The 1928 United States presidential election was the 36th quadrennial presidential election, held on November 6, 1928. Republican Secretary of Commerce Herbert Hoover defeated the Democratic nominee, Governor Al Smith of New York. Hoover won a third straight Republican landslide and made substantial inroads in the traditionally-Democratic Solid South. Hoover was the first president born west of the Mississippi River, and he is the most recent sitting member of the Cabinet to win a presidential election.

About 1928 United States presidential election in brief

Summary 1928 United States presidential electionThe 1928 United States presidential election was the 36th quadrennial presidential election, held on November 6, 1928. Republican Secretary of Commerce Herbert Hoover defeated the Democratic nominee, Governor Al Smith of New York. Hoover won a third straight Republican landslide and made substantial inroads in the traditionally-Democratic Solid South. Hoover was the first president born west of the Mississippi River, and he is the most recent sitting member of the Cabinet to win a presidential election. President Calvin Coolidge declined to seek reelection, so the race for the nomination was wide open. The Republican Convention was held in Kansas City, Missouri, from June 12 to 15 and nominated Hoover on the first ballot. Senator Joseph Taylor Robinson was nominated for vice-president, and Smith was the Roman Catholic to gain a major party’s nomination for president. William F. Varney was nominated by the Prohibition Party, which did not want to provide their candidate for president, and Hoover was nominated over Varney by a margin of 68–45. The Democratic nomination was won by Representative Cordell Hull of Tennessee and Senator James A. Reed of Missouri. It was the last Democratic nomination to be won by a candidate who was not a member of his party’s national executive committee. The election was also the first to be held in the aftermath of the Teapot Dome scandal, which led to the resignation of President Coolidge in January 1928, and led to his resignation from the White House the following month.
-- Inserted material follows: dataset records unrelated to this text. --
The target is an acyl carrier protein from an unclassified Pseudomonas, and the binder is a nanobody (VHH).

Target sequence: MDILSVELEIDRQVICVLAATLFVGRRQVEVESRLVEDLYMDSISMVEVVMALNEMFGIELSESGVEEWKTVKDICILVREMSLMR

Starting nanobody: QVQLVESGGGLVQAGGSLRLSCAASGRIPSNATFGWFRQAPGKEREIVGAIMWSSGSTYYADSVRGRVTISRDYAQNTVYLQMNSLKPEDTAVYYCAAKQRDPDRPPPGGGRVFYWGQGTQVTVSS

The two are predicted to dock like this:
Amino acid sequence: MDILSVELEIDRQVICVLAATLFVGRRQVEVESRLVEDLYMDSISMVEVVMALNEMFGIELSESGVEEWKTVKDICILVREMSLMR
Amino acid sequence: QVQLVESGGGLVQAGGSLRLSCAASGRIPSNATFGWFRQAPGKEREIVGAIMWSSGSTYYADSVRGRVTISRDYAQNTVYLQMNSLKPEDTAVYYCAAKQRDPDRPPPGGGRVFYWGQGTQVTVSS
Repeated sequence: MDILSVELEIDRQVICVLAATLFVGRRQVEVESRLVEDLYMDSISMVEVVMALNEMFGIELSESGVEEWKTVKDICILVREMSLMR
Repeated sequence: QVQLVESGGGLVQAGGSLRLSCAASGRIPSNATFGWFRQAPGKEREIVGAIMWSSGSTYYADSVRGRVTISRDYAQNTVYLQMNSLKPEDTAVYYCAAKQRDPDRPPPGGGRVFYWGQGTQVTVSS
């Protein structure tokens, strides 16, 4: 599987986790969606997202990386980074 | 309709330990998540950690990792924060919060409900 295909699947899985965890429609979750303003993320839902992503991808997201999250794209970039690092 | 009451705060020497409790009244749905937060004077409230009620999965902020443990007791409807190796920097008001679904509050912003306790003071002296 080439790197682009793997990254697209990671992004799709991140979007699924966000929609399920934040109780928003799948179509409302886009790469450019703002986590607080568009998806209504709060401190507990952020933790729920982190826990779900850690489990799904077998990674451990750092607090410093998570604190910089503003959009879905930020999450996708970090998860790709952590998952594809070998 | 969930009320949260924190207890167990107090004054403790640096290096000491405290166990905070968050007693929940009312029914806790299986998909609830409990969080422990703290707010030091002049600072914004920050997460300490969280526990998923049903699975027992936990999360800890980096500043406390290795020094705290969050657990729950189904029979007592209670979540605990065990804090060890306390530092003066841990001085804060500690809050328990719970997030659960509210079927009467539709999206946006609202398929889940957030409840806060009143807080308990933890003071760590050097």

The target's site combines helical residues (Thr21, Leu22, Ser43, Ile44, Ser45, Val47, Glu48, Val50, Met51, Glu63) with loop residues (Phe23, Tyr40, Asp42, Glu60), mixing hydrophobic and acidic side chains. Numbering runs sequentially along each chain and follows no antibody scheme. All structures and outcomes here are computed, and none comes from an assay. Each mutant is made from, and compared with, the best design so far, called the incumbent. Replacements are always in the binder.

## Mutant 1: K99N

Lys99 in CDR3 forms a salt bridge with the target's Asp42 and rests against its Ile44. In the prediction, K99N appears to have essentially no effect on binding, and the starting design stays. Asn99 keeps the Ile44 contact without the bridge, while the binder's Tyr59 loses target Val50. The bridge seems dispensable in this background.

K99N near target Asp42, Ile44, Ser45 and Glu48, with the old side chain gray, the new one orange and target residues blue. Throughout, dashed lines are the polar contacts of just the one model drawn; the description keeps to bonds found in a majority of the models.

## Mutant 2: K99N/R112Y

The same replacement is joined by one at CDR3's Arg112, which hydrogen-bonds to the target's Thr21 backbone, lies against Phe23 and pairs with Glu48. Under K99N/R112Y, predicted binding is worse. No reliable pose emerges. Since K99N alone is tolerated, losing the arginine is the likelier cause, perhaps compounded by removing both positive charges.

The race was closely watched by the media, with many predicting that Smith would win the election. Hoover’s victory made him the first American president born outside of the U.S. and the first Republican to be elected to a full term in office after the Civil Rights Movement of the early 20th century, and the last Republican to win the presidency after the Second World War. He is the only Republican to have been elected president in a non-interventionist era, as he was elected in a Republican-controlled Congress. Hoover is the first man to have served as president of both the United States and Great Britain in the same term. He was the second Republican to serve two terms as president, after George H.W. Bush in the second term of 1913-1914. Hoover died in office on January 25, 1929, and was succeeded by his son, George W. Bush. He died on January 26, 1929. The first president to die in office was Abraham Lincoln, who died on March 25, 1939, in a plane crash in New York City. The second president was Harry Truman, who served two terms in office from 1929-1941. The presidency was the only one to be inaugurated during the Great Depression, when the economy was in a strong state. The last president to serve a full second term was Theodore Roosevelt, who took office in 1945. The current president is the fourth Republican to hold the presidency since the end of World War II.